King Kalakaua’s stirring address to his people on his 38th birthday, 1874.

[Found under: “La Hanau o ka Moi ma Honolulu.”]


I take this day, that being my birthday, to thank the Powerful One for the blessings of our lives as this year nears its close. And also, the time is near for My travels to the foreign lands in search of benefits for the industries of our nation is quickly upon us; I seize this time now to express my Aloha for all of you, my makaainana.

I am leaving to carry out what was recently decided in the Legislative session.

It is common in the history of nations, as well as during present as well, for the Nation’s Leader to travel to other lands in search of benefits for his own lahui.

All of the wise Politicians know that should we not immediately dig up benefits for the sugar plantations, then the land will suffer famine, awaiting great disasters; by securing the Reciprocity Treaty [Kuikahi Panai Like], the loaning of money, that is something that will greatly assist us in increasing the nation [ka hooulu ana i ka lahui]; I will do what is in My power, and the rest is up to you all to fulfill.

In this journey I am about to take, left to me by the kindness of the nation of the United States is its national ship to carry Me and My entourage.
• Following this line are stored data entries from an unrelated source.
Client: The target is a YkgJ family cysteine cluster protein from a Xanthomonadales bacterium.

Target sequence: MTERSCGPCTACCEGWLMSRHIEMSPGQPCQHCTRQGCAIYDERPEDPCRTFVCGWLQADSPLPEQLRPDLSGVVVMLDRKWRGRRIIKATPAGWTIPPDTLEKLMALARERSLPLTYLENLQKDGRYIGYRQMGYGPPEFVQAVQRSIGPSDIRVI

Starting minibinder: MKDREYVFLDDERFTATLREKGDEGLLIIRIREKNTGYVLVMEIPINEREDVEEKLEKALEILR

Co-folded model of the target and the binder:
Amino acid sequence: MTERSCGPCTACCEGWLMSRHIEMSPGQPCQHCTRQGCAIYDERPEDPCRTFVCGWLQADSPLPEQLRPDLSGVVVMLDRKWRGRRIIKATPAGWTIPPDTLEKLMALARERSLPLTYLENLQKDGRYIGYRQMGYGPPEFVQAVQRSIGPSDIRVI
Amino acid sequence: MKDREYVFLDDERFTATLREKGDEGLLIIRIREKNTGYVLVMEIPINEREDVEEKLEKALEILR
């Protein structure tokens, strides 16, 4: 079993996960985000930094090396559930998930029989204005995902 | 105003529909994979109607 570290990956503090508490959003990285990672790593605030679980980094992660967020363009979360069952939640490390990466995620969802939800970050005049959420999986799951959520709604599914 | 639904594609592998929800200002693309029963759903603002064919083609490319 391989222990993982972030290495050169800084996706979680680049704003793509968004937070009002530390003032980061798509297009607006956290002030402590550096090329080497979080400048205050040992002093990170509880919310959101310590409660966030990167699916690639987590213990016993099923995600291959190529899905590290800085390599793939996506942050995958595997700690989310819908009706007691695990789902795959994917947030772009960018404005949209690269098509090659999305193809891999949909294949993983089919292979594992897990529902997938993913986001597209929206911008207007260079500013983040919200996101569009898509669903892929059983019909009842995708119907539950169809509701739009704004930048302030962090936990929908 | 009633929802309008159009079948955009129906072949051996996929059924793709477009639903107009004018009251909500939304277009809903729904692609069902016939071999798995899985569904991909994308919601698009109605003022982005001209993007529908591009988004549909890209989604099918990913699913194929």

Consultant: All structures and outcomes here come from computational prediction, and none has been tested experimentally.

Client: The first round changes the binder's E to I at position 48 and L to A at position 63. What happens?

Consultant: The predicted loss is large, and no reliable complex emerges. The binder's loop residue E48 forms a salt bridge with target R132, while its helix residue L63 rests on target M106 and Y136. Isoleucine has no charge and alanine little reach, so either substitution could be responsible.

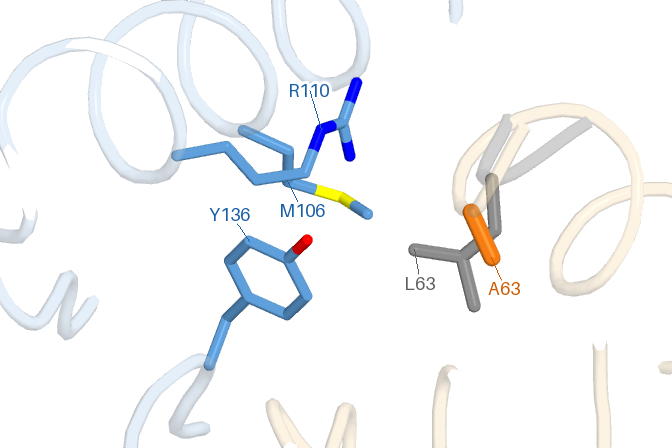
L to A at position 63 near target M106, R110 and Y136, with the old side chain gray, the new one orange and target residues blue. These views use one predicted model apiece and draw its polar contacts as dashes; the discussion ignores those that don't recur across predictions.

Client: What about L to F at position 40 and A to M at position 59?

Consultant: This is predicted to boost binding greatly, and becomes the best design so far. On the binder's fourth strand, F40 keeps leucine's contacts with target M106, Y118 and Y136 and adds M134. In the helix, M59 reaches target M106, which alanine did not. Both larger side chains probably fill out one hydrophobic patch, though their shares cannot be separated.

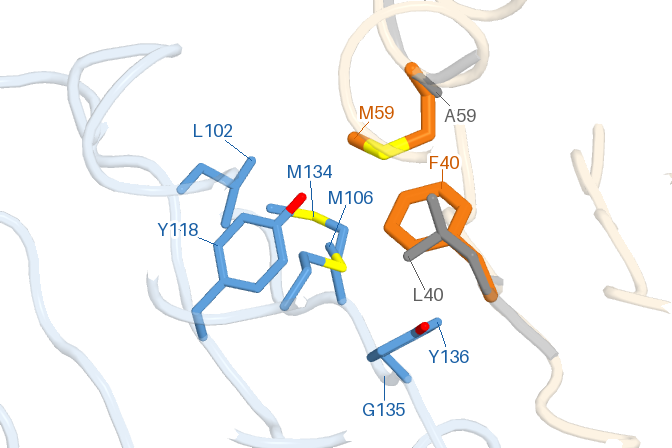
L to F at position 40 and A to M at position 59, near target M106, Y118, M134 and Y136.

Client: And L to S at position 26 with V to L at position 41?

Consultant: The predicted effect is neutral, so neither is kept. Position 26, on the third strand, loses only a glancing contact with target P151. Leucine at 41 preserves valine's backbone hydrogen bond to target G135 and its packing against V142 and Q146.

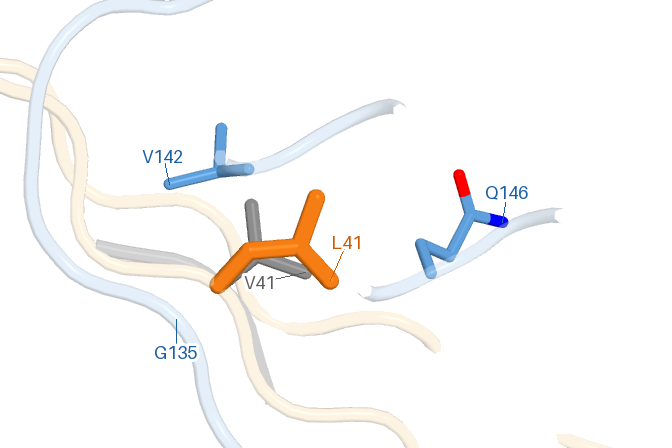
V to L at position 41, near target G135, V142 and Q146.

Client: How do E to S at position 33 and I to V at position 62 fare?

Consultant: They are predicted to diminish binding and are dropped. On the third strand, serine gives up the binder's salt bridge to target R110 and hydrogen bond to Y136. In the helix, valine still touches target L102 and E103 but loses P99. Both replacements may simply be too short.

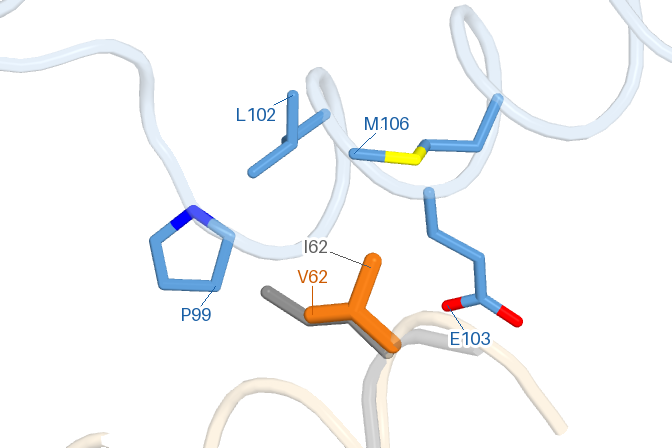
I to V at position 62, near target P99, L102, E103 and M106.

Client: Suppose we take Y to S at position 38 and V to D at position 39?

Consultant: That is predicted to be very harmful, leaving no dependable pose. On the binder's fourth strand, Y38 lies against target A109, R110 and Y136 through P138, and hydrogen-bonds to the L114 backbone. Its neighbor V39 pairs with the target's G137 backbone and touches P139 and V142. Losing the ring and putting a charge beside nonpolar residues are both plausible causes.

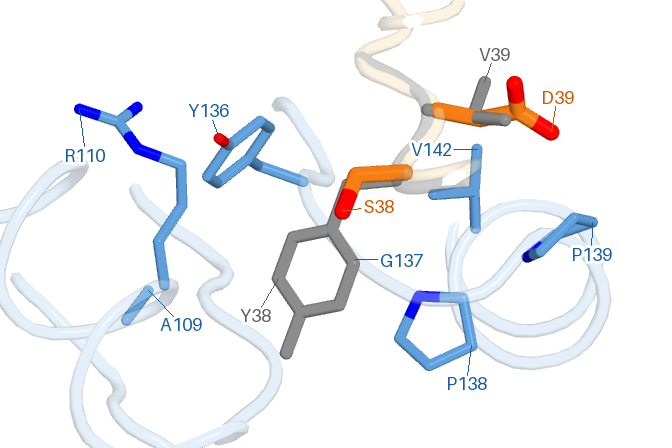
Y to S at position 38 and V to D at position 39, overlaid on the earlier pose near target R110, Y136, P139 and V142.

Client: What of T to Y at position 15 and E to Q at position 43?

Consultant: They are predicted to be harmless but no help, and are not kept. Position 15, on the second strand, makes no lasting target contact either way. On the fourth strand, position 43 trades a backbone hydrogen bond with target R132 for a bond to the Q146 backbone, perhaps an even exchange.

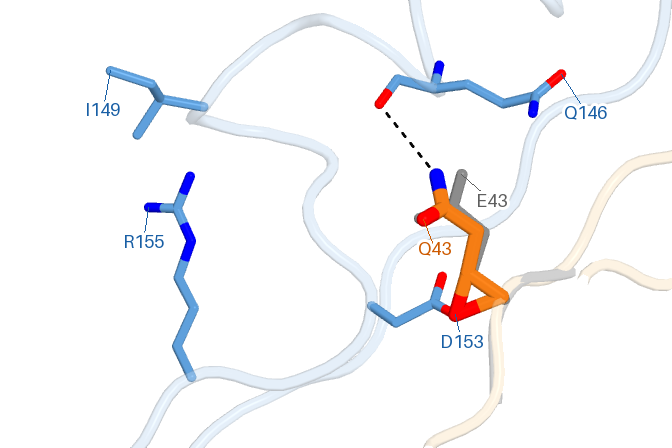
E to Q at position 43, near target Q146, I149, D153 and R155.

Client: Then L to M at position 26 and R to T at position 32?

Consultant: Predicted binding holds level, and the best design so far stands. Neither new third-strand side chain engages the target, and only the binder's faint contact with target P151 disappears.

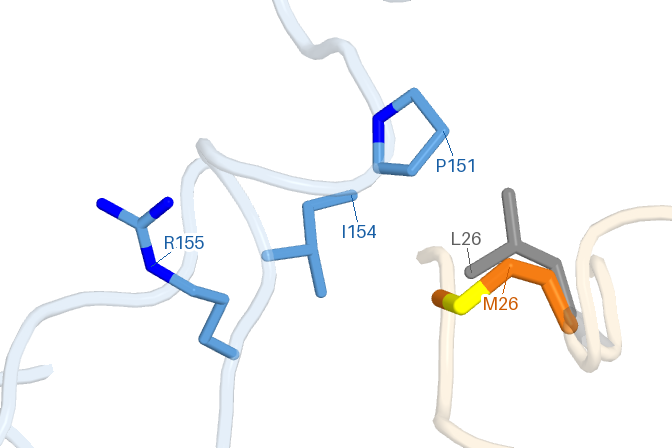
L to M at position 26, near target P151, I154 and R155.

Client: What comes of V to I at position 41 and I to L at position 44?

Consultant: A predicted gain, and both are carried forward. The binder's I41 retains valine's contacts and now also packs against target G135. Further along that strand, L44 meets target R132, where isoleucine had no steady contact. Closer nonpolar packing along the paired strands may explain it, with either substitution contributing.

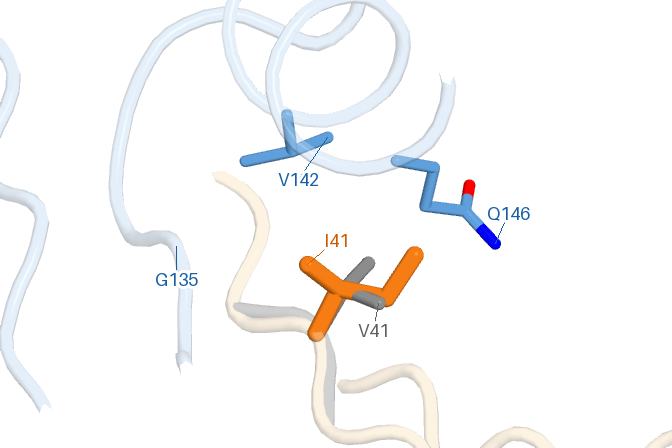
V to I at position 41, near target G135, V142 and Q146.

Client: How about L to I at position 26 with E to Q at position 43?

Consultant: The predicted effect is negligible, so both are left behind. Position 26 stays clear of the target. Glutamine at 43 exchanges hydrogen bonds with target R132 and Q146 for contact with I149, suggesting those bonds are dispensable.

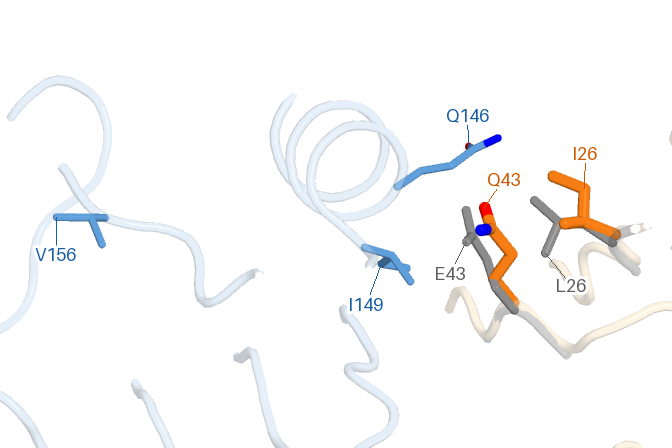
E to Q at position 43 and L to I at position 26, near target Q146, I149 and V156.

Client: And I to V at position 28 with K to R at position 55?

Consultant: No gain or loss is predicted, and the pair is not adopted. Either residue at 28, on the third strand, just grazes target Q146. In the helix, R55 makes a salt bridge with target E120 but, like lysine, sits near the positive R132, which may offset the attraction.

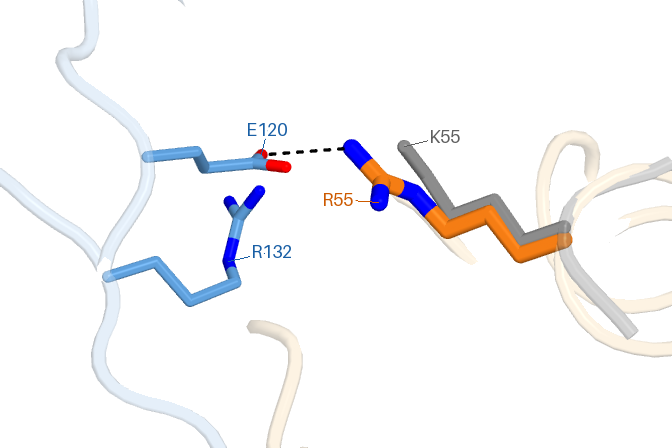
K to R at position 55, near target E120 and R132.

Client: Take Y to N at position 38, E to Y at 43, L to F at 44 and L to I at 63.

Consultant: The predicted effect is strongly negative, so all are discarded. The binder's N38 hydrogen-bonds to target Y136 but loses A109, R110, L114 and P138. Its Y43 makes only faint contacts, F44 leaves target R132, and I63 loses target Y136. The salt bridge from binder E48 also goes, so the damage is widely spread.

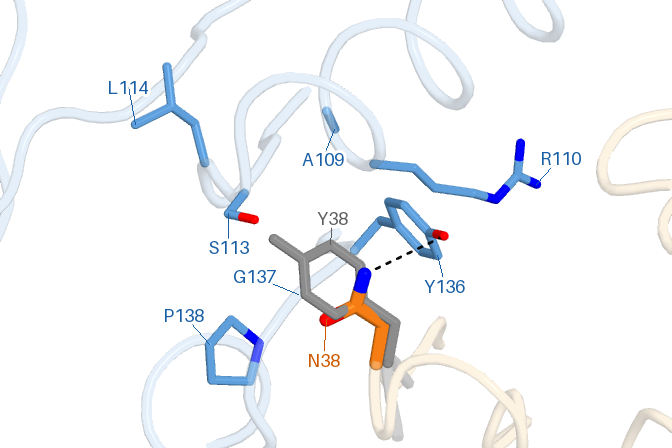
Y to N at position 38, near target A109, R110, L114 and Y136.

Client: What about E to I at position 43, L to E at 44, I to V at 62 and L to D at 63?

Therefore, O My beloved citizens who gather together here on this day, give thanks to the All Mighty for the blessings received from Him, and I will accept your offerings as a travelling companion for Me on the journey.

I will be going and leaving the administration of the government to My beloved younger brother [Leleiohoku]; and I believe that he will be able to carry out this important duty that I bequeath upon him; that being the well-being of the nation and the peace of the lahui. Give him recognition, as you do Me, and My Queen, and My sisters, along with My family and the Alii.

My leaving this land is of great import, travelling over the great turbulence of the ocean, leaving behind My wife and My family, and you all, the people.”

[For the complete article in the Kuokoa covering the gatherings in Honolulu for King Kalakaua’s Birthday, see here.]

(Kuokoa, 11/21/1874, p. 1)


Ka Nupepa Kuokoa, Buke XIII, Helu 47, Aoao 1. Novemaba 21, 1874.